As many college students will attest, the hangover after a night of partying can be killer. Of course, some hangovers last much longer than a few hours.
For the city of Steubenville, Ohio, the night of Aug. 11, 2012 still throbs in the town’s beleaguered temples.
This hangover, however, provides more than some pain and a few regrets. Instead, the developing situation in Steubenville is tearing the town asunder. Were it not for the tireless, if morally questionable, efforts of Internet vigilantism, this terrible tale may never have been told.
Despite the illegality of their actions, these activists should be applauded for giving a voice to a silenced victim.

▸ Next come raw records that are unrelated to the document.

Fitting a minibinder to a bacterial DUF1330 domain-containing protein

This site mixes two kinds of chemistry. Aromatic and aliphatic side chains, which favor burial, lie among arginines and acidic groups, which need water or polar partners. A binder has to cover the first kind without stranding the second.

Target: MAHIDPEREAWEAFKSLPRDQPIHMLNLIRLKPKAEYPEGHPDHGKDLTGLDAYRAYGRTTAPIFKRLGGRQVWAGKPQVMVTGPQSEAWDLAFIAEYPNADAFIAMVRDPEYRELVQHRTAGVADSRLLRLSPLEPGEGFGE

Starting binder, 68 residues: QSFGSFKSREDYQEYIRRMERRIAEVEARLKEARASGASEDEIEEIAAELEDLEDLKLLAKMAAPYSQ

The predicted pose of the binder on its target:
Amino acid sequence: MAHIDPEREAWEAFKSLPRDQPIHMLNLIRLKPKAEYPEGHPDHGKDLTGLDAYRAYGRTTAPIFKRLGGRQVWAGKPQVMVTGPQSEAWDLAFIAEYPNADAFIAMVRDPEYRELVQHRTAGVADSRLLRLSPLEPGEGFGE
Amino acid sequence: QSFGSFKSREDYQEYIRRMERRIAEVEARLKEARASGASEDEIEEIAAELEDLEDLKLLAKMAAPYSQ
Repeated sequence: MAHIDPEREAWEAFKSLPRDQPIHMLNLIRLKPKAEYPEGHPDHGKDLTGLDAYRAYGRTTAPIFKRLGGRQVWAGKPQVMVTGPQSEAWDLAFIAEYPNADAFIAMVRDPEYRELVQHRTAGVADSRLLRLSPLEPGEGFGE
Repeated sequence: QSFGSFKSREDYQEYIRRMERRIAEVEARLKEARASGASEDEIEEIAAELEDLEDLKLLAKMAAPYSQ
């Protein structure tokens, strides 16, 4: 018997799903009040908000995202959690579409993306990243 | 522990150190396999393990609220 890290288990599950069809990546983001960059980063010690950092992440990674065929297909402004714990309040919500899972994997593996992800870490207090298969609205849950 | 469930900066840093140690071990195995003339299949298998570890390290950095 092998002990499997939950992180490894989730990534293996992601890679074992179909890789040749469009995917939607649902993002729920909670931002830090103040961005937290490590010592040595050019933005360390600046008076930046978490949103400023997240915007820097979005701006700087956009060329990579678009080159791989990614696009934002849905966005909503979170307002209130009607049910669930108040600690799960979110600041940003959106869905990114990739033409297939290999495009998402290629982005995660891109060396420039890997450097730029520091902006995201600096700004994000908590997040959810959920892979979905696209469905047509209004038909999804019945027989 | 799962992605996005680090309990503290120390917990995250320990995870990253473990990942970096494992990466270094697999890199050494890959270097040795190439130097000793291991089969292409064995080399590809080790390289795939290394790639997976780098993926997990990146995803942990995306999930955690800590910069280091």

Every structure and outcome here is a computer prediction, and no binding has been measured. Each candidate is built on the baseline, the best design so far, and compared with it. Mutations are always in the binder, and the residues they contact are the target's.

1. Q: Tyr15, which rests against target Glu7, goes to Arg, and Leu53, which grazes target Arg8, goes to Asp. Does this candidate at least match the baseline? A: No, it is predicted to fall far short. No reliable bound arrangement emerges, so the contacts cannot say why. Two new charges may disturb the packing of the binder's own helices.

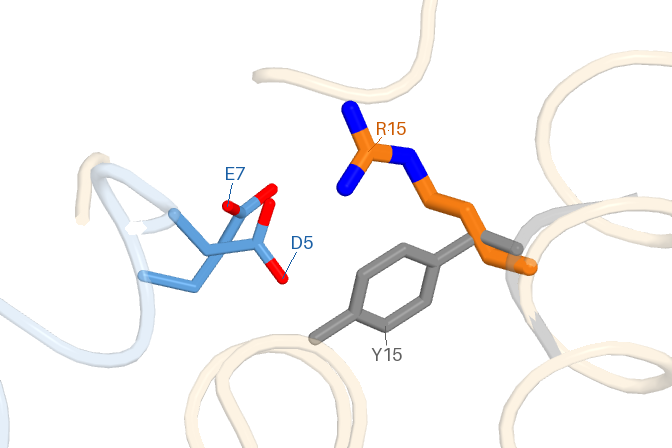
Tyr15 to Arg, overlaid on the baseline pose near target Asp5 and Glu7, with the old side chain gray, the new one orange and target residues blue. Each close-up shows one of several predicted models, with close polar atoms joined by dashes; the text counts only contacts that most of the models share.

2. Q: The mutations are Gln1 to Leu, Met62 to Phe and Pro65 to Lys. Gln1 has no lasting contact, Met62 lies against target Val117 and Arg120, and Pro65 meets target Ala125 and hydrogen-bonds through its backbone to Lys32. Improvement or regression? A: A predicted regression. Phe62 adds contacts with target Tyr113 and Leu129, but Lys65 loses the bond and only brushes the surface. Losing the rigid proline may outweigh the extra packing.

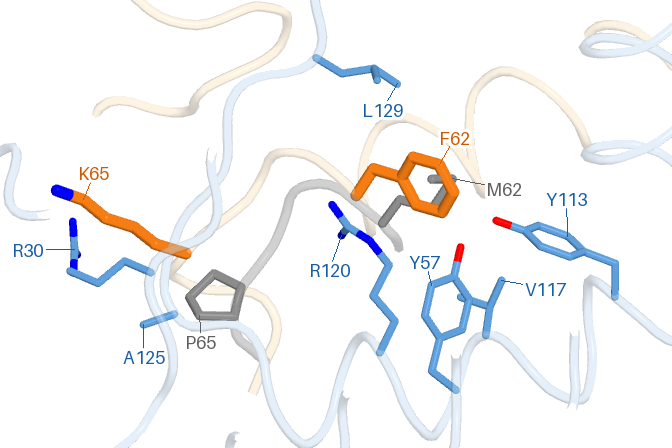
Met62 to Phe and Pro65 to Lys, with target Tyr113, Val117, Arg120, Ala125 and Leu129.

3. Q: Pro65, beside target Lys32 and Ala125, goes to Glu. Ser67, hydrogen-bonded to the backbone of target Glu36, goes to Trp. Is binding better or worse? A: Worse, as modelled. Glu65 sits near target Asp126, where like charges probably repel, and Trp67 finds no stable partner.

Last year, an end-of-summer party hosted in honor of the Steubenville High School football team — the locally loved “Big Reds” — took a grim turn as one girl was assaulted and raped after imbibing too much alcohol that evening. The next morning, she awoke in the basement of another house, unaware of anything that had occurred after midnight.

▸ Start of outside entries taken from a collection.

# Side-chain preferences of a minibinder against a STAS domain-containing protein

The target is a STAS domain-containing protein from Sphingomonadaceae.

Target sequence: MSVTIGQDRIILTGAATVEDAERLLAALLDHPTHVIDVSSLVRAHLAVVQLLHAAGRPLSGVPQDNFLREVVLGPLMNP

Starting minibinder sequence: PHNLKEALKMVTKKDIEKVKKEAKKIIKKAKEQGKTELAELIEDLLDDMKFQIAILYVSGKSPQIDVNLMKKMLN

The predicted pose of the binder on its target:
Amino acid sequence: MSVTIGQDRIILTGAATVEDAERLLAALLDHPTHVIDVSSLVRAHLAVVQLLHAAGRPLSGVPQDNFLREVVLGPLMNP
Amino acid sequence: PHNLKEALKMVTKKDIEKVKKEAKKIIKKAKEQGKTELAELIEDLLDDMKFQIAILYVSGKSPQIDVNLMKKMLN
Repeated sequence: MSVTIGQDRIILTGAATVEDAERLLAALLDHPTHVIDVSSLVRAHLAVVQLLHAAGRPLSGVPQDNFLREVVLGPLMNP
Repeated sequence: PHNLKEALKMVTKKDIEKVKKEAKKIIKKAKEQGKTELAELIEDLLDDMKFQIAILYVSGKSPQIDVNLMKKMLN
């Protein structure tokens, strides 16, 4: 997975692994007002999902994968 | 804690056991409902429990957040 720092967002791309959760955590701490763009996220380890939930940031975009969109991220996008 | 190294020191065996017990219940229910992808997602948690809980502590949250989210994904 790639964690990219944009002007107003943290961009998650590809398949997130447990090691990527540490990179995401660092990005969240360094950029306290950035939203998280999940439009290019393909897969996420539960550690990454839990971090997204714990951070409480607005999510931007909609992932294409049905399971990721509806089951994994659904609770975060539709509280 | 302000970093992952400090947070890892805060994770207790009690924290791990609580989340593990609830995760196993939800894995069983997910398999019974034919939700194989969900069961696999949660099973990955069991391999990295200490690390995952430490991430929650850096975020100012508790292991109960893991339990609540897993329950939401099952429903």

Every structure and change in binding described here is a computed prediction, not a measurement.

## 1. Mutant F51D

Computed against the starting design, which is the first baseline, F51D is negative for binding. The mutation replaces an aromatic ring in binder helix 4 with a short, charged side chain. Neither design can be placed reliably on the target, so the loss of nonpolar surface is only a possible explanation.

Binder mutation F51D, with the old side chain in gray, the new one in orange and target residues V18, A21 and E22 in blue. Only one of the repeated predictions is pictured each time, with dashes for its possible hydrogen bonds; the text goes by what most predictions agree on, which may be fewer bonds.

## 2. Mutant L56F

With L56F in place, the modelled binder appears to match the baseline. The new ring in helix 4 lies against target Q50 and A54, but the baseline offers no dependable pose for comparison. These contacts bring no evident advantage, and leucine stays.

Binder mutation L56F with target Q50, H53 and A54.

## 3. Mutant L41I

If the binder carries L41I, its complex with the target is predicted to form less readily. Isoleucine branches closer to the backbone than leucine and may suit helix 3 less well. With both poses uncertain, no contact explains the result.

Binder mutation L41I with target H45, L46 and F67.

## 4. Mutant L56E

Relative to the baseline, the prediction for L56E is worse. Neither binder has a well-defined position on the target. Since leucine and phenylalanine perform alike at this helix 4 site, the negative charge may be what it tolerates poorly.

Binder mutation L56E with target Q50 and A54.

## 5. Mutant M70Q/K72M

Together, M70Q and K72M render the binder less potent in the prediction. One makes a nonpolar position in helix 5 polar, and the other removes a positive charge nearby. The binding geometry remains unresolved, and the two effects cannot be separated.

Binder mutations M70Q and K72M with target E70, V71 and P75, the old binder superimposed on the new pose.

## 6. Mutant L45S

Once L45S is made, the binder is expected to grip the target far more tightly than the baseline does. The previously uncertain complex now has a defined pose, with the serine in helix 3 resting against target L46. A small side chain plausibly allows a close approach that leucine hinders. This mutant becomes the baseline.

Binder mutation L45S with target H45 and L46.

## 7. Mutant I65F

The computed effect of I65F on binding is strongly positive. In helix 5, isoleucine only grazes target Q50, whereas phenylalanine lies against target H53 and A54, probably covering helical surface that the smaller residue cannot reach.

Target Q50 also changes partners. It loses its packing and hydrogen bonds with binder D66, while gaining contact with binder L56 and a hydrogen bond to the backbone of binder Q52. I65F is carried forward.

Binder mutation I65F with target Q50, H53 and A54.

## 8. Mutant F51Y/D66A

The Internet, on the other hand, was not.
The Steubenville story, horrific as it is, would never have received so much attention had it not been for the documentation and distribution of the girl’s situation via social media. By the time she awoke, Twitter messages were flying back and forth, pictures of the girl in compromising situations were being posted and shared and a video of former Steubenville High School baseball player bragging about participating in the assault had been uploaded to Youtube.

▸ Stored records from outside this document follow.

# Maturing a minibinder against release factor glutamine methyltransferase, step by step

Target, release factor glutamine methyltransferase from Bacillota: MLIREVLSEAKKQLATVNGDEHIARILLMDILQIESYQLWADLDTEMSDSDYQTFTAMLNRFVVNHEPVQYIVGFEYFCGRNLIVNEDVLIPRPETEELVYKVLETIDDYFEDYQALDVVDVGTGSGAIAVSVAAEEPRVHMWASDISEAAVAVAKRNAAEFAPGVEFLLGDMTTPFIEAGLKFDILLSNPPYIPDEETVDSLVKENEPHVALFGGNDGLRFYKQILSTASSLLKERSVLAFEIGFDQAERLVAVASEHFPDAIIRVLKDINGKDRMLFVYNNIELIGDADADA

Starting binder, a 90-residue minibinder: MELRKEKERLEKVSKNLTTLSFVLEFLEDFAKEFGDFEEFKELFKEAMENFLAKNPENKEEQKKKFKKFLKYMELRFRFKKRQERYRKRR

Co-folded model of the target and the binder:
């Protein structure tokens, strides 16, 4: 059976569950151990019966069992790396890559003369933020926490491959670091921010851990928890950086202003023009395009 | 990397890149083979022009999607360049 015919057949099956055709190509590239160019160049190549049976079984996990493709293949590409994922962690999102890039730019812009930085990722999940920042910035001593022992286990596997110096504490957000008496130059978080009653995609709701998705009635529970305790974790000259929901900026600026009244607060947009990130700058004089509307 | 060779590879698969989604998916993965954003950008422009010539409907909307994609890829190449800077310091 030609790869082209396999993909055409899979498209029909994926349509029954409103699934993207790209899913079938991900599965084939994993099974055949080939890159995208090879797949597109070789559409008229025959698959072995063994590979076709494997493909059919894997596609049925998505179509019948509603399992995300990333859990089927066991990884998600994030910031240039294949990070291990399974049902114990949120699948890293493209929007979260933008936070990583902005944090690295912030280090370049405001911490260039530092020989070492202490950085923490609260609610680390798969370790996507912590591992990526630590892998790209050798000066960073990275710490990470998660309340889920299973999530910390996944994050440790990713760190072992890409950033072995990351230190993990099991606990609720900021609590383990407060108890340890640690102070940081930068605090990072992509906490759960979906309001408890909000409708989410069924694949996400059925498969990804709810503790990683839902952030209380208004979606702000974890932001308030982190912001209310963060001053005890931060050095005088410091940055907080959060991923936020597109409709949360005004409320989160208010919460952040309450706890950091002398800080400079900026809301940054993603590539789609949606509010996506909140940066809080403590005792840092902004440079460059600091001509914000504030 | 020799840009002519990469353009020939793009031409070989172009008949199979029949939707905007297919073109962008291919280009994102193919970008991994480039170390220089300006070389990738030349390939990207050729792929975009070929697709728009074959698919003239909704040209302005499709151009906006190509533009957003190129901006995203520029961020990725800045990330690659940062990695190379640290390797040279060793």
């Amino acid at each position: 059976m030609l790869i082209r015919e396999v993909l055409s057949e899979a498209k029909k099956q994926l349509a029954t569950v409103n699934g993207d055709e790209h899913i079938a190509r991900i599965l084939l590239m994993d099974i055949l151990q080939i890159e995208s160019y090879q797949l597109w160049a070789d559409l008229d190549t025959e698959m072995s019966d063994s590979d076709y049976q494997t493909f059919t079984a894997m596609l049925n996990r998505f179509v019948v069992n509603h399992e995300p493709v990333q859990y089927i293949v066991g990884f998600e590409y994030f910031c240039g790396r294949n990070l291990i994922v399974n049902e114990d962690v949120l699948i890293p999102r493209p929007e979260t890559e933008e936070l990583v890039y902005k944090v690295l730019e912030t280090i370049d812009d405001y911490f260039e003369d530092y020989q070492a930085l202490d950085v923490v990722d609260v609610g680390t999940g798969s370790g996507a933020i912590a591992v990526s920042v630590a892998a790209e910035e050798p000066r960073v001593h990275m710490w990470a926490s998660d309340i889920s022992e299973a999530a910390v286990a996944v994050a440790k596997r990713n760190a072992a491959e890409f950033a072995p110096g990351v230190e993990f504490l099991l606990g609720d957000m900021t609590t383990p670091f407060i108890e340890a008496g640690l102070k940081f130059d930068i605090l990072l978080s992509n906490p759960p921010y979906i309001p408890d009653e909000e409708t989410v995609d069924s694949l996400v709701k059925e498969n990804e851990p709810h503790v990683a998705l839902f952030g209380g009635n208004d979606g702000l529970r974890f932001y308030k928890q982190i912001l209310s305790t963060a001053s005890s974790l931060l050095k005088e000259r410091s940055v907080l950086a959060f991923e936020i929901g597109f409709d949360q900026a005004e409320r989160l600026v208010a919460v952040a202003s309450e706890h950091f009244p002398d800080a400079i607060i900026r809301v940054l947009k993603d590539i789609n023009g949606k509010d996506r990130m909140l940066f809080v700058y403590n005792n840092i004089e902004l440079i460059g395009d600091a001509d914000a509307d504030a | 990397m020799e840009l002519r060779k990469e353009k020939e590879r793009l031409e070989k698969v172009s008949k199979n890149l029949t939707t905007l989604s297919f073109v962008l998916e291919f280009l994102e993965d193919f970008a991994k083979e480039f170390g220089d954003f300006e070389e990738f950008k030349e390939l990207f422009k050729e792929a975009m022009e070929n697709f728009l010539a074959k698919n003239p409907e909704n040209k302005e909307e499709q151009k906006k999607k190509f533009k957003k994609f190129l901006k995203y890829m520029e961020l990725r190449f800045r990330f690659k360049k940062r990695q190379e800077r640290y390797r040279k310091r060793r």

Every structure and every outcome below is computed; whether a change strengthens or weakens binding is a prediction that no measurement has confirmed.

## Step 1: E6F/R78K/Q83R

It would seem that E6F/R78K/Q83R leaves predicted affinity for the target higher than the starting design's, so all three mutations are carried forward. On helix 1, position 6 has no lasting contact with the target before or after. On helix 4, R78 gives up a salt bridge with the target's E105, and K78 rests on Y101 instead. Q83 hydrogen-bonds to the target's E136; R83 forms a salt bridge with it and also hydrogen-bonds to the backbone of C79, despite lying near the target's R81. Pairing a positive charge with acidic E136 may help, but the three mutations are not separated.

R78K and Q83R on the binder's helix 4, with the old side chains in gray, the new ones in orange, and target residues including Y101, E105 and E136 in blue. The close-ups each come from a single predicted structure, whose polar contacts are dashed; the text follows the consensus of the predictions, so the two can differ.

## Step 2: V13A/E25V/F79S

On Aug. 22 two standout Big Red players, Trent Mays and Ma’lik Richmond, were arrested and charged with kidnapping and raping the 16 year old victim, though the former charge was later dropped. Their accomplices that evening, on the other hand, have not faced any sort of disciplinary action.
Enter the industrious vigilantes of the Internet. Within days of the assault, crime blogger and former Steubenville resident Alexandria Goddard pounced, taking screenshots of the partygoers’ posts, photos and Tweets before they had a chance to delete them. She posted them on her blog, Prinniefied.com.
This sort of vigilantism is a necessary development of the Information Age where investigations require not only knowledge and skill in finding information online, but also a willingness to tackle taboo topics.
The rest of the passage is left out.